Perry memperkirakan inflasi indeks harga konsumen (IHK) akan meningkat pula menjadi 5,24 persen (yoy) pada akhir tahun ini, yang didorong oleh masih tingginya harga energi dan pangan global, serta kesenjangan pasokan. Pada Juli 2022, inflasi IHK tercatat sebesar 4,94 persen (yoy) atau lebih tinggi dibandingkan inflasi pada bulan sebelumnya sebesar 4,35 persen (yoy). Inflasi kelompok volatile food tercatat sangat tinggi mencapai 11,47 persen (yoy) pada periode tersebut, yang terutama dipengaruhi oleh kenaikan harga pangan global dan terganggunya pasokan.
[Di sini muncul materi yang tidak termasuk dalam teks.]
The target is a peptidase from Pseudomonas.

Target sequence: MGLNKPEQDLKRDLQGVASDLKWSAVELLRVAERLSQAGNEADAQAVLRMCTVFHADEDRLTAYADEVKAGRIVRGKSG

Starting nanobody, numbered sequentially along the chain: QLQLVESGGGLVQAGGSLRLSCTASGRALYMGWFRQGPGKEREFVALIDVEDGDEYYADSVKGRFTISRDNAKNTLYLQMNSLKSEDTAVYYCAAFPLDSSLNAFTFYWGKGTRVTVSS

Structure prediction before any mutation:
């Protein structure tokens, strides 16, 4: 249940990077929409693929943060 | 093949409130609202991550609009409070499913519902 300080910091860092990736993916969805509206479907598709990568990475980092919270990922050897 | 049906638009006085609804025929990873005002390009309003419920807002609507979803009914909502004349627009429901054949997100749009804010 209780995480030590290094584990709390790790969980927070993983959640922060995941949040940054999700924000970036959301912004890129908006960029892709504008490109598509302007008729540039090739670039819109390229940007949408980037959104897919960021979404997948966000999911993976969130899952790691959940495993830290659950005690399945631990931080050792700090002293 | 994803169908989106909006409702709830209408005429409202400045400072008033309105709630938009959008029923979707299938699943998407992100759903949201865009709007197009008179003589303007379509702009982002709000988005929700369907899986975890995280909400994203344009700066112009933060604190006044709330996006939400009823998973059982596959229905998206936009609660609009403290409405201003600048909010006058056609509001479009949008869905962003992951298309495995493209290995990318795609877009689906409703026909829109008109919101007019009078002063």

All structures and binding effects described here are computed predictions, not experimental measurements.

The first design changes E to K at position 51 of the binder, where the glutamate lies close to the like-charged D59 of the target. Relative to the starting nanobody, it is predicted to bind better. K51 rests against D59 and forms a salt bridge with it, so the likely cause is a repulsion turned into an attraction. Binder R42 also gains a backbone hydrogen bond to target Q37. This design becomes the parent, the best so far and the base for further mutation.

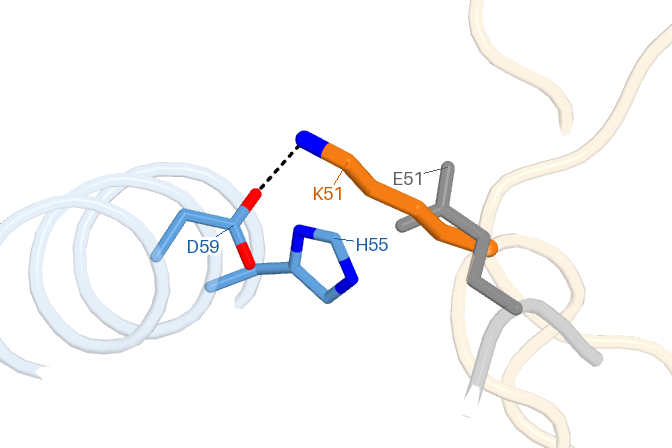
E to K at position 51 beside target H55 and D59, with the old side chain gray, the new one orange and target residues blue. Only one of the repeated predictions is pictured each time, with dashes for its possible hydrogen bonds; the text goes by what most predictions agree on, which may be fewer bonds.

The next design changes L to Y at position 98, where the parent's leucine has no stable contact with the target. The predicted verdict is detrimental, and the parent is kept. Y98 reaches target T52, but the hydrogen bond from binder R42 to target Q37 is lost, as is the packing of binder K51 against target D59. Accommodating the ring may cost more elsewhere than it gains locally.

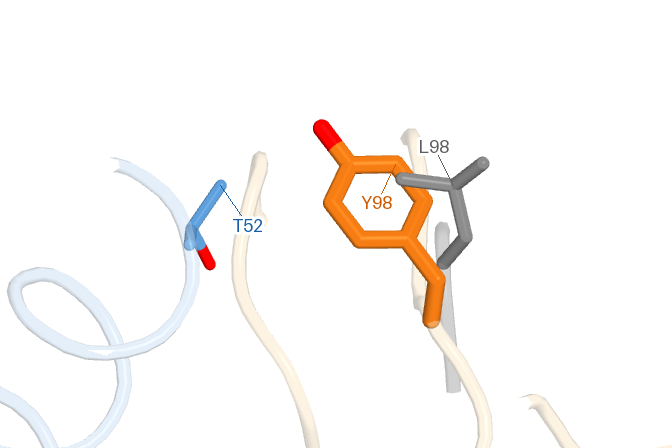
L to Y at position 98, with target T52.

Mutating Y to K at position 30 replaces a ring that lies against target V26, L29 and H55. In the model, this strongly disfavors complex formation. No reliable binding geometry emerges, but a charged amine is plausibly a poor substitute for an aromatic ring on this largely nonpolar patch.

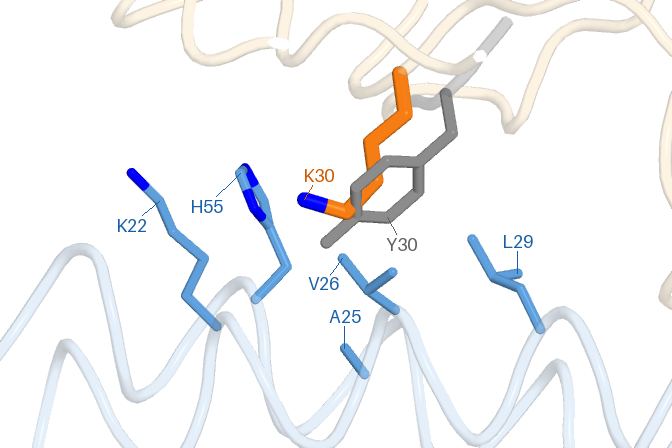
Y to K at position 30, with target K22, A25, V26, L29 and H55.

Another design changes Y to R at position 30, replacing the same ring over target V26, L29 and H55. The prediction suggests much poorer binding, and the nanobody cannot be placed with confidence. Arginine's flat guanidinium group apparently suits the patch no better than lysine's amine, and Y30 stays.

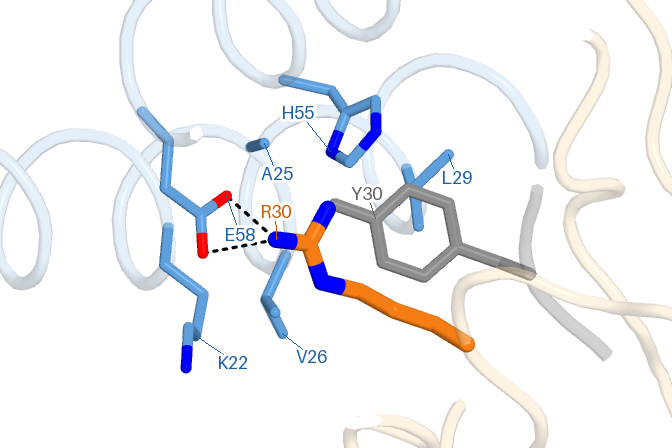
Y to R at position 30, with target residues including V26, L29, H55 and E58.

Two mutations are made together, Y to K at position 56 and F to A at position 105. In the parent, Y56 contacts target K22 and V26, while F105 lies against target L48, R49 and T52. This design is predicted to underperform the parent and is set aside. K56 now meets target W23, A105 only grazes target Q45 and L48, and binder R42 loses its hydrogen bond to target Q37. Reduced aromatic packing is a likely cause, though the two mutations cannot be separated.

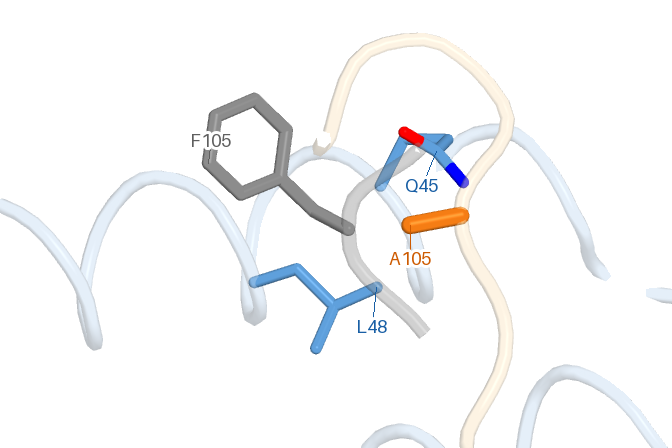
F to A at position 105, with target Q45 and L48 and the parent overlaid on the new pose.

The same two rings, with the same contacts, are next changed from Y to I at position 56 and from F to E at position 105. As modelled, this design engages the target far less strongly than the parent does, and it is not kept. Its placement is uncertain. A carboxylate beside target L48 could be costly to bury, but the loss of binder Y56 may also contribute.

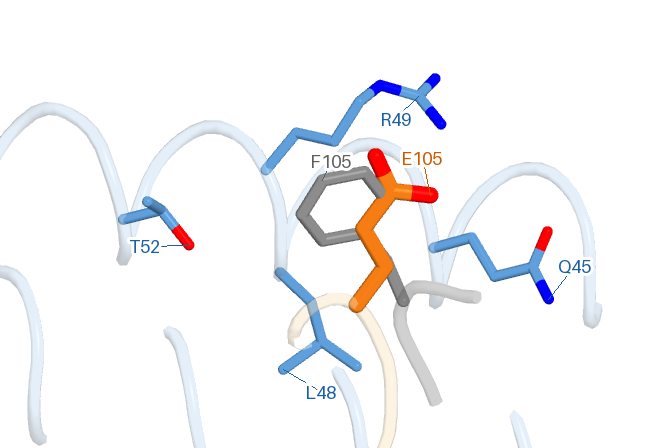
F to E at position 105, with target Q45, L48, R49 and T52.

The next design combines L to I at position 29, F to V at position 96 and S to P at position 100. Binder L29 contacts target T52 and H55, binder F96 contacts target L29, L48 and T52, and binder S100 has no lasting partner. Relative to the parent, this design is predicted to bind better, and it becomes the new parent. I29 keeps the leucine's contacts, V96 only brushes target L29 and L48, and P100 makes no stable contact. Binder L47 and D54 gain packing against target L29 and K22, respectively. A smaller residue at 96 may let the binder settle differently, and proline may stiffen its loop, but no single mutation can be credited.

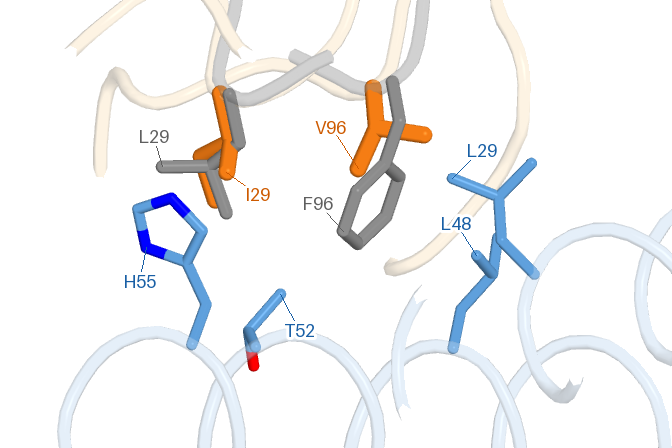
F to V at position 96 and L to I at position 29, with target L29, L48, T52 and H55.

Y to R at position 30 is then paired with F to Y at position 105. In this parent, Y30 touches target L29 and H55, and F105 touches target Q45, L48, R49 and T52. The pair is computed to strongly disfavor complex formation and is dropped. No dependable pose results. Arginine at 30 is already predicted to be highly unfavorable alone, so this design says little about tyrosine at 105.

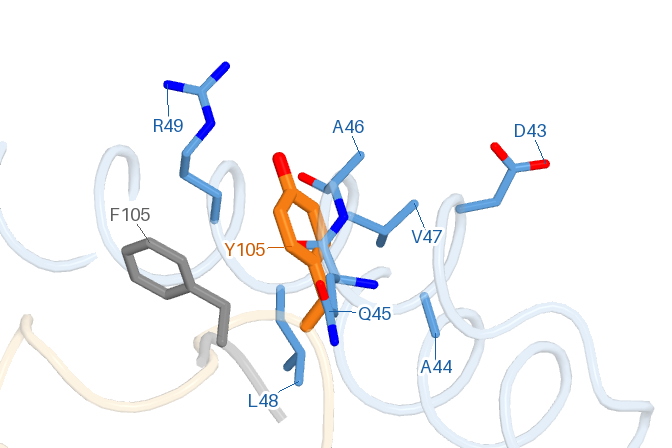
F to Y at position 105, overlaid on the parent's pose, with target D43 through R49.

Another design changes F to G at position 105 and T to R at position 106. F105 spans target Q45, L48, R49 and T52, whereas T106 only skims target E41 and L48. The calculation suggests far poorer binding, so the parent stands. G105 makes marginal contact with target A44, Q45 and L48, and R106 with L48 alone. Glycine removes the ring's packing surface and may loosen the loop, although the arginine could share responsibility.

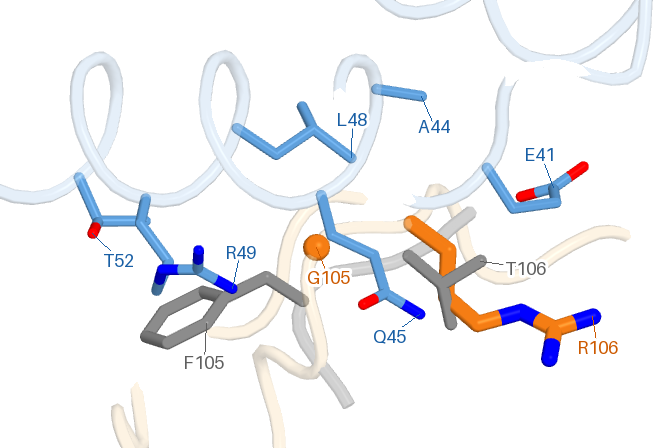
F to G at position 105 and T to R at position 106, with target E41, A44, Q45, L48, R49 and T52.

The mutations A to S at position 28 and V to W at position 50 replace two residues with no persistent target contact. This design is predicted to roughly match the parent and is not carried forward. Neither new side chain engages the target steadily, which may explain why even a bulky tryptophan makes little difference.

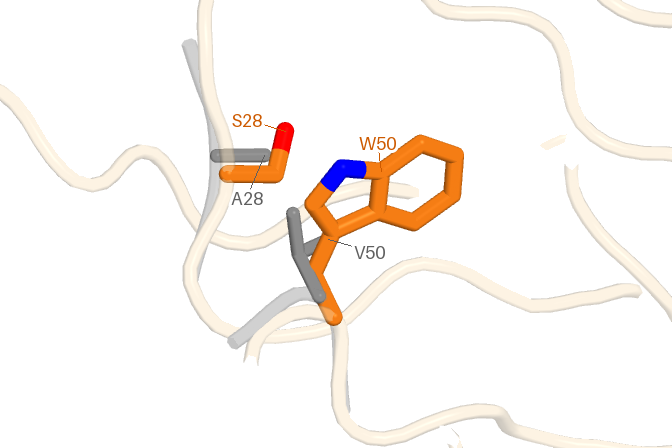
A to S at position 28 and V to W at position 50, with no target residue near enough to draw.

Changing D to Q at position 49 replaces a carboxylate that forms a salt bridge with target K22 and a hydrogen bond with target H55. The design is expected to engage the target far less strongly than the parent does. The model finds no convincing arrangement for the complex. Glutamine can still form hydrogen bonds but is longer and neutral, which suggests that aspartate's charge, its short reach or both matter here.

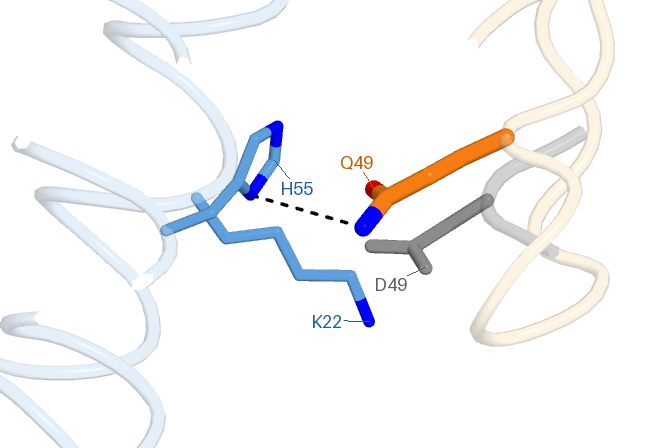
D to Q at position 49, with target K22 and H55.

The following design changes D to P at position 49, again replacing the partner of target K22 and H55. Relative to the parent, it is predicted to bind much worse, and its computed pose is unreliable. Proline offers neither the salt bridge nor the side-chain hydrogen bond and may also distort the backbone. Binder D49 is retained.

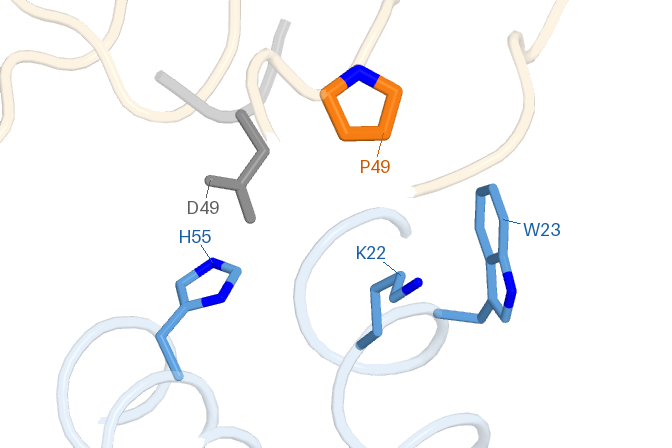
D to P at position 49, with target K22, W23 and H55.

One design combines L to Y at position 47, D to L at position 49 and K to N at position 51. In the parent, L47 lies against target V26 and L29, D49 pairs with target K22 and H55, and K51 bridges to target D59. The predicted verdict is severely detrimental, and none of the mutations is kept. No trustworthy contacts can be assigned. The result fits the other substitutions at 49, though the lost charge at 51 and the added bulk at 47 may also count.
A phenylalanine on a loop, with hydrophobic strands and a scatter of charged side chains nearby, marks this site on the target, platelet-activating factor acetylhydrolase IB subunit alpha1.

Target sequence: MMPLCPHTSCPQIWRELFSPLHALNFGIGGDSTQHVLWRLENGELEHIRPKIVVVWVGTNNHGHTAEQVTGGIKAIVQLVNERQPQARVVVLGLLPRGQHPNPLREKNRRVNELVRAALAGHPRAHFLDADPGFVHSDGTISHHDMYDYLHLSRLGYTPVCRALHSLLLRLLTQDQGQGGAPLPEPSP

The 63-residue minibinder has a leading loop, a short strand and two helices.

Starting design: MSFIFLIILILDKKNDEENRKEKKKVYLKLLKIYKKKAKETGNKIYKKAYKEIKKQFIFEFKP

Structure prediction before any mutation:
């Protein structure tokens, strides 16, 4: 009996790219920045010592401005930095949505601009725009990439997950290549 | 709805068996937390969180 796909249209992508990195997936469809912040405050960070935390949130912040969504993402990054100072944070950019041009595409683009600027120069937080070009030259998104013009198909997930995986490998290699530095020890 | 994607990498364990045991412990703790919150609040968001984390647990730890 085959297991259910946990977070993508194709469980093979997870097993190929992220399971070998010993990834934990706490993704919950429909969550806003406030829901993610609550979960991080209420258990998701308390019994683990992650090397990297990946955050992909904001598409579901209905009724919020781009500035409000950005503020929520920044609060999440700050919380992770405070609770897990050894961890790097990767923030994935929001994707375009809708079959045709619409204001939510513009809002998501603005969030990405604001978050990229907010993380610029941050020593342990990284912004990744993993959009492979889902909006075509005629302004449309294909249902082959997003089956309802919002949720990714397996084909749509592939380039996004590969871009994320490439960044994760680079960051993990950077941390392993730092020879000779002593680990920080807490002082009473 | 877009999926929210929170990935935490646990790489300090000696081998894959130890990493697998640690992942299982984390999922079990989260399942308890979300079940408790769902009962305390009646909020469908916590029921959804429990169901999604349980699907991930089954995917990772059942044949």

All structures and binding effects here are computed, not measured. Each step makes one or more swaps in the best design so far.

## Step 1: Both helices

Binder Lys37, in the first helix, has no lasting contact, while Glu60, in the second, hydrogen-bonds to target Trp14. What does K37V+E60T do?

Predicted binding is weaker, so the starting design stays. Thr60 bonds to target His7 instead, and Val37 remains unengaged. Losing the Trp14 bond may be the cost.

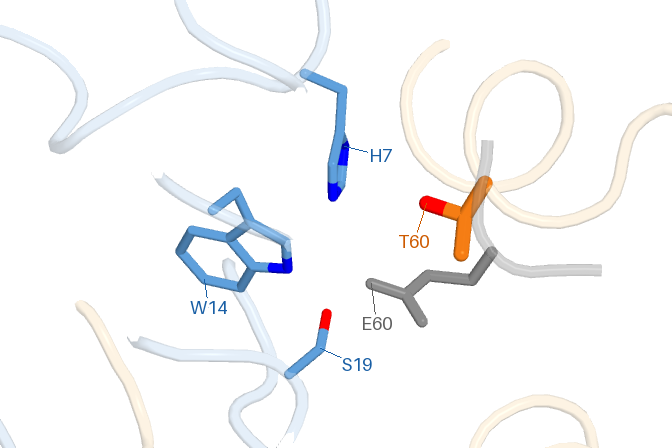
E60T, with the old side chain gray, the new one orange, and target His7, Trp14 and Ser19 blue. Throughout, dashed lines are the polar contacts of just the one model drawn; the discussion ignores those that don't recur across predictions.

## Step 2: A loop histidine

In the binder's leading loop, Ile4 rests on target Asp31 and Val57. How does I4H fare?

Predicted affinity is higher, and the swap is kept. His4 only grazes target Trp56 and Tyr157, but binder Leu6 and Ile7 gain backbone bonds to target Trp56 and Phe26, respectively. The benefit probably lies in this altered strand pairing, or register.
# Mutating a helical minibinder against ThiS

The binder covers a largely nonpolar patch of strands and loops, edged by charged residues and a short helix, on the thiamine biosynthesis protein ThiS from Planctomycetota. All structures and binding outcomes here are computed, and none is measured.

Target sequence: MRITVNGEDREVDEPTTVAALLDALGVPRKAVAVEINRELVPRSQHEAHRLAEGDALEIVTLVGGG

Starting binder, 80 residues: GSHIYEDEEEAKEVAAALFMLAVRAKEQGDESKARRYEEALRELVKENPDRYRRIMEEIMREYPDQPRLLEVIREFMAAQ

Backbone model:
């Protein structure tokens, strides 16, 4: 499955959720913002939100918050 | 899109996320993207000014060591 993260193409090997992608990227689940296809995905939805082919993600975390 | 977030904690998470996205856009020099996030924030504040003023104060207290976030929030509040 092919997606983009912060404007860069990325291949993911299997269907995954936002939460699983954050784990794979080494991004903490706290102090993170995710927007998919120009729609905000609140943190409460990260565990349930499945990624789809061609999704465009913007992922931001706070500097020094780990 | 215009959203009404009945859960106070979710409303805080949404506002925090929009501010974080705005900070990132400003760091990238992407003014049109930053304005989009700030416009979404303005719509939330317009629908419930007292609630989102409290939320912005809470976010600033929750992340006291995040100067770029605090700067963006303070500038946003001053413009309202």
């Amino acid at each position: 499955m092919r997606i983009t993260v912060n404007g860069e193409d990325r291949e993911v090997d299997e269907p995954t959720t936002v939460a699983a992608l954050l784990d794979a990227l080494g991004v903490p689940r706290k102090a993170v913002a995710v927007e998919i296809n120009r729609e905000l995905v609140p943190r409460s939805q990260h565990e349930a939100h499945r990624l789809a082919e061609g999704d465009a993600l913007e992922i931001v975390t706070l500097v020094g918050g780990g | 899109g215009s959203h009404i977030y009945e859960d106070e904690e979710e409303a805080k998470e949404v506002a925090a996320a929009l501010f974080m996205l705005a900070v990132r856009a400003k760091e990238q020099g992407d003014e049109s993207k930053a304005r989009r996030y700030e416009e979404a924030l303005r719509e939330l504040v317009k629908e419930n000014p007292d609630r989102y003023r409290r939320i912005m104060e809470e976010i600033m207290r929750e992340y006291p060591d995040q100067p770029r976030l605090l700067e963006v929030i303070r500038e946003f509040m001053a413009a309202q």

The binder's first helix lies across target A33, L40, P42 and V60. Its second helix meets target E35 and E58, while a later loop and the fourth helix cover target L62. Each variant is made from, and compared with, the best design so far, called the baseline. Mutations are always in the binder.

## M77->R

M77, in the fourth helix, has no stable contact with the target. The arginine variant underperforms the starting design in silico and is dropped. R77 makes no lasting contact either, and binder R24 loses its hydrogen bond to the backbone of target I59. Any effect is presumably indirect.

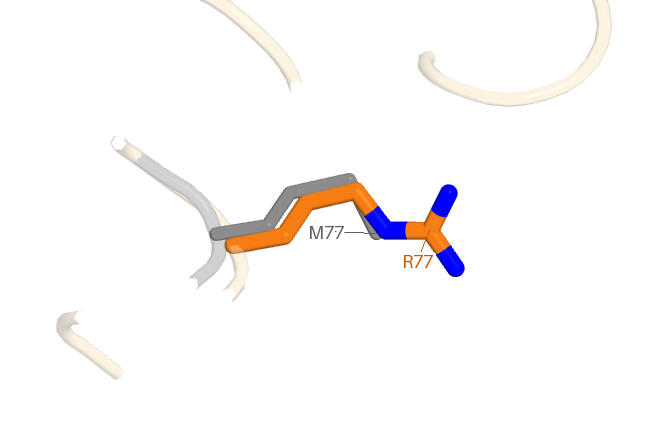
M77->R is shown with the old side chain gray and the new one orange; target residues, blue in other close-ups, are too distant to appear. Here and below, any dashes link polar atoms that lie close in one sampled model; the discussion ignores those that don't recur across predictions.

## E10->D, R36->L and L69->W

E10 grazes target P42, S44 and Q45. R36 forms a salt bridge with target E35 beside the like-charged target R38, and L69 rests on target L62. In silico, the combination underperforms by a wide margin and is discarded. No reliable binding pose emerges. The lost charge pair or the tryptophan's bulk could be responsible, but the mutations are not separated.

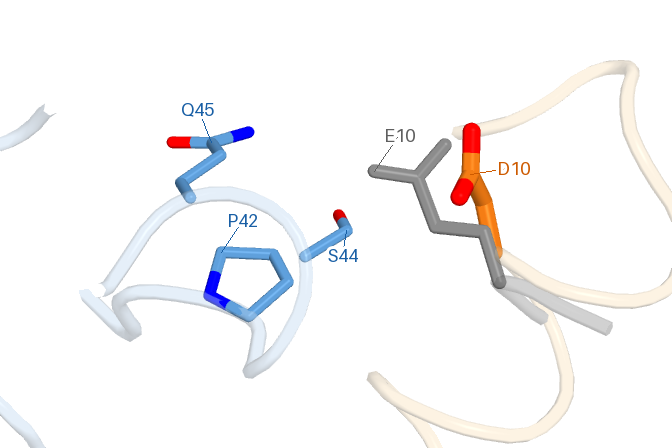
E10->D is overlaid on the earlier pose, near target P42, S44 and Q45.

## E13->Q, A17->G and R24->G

Pengamat Energi dari Universitas Gadjah Mada (UGM), Fahmi Radhi, mengatakan jika pemerintah bersikukuh menaikkan harga pertalite menjadi 10 ribu rupiah per liter dan solar menjadi 8.500 rupiah per liter sudah pasti menyulut inflasi. Kenaikan pertalite akan berkontribusi 0,93 persen terhadap inflasi, sedangkan solar diperkirakan 1,04 persen atau secara total mencapai 1,97 persen. Dengan inflasi Juli 2022 sudah mencapai 5,2 persen yoy maka inflasi akan mencapai 7,17 persen yoy jika harga BBM subsidi naik. Hal itu akan memperpuruk daya beli dan konsumsi masyarakat sehingga akan menurunkan pertumbuhan ekonomi yang sudah dicapai dengan susah payah sebesar 5,4 persen.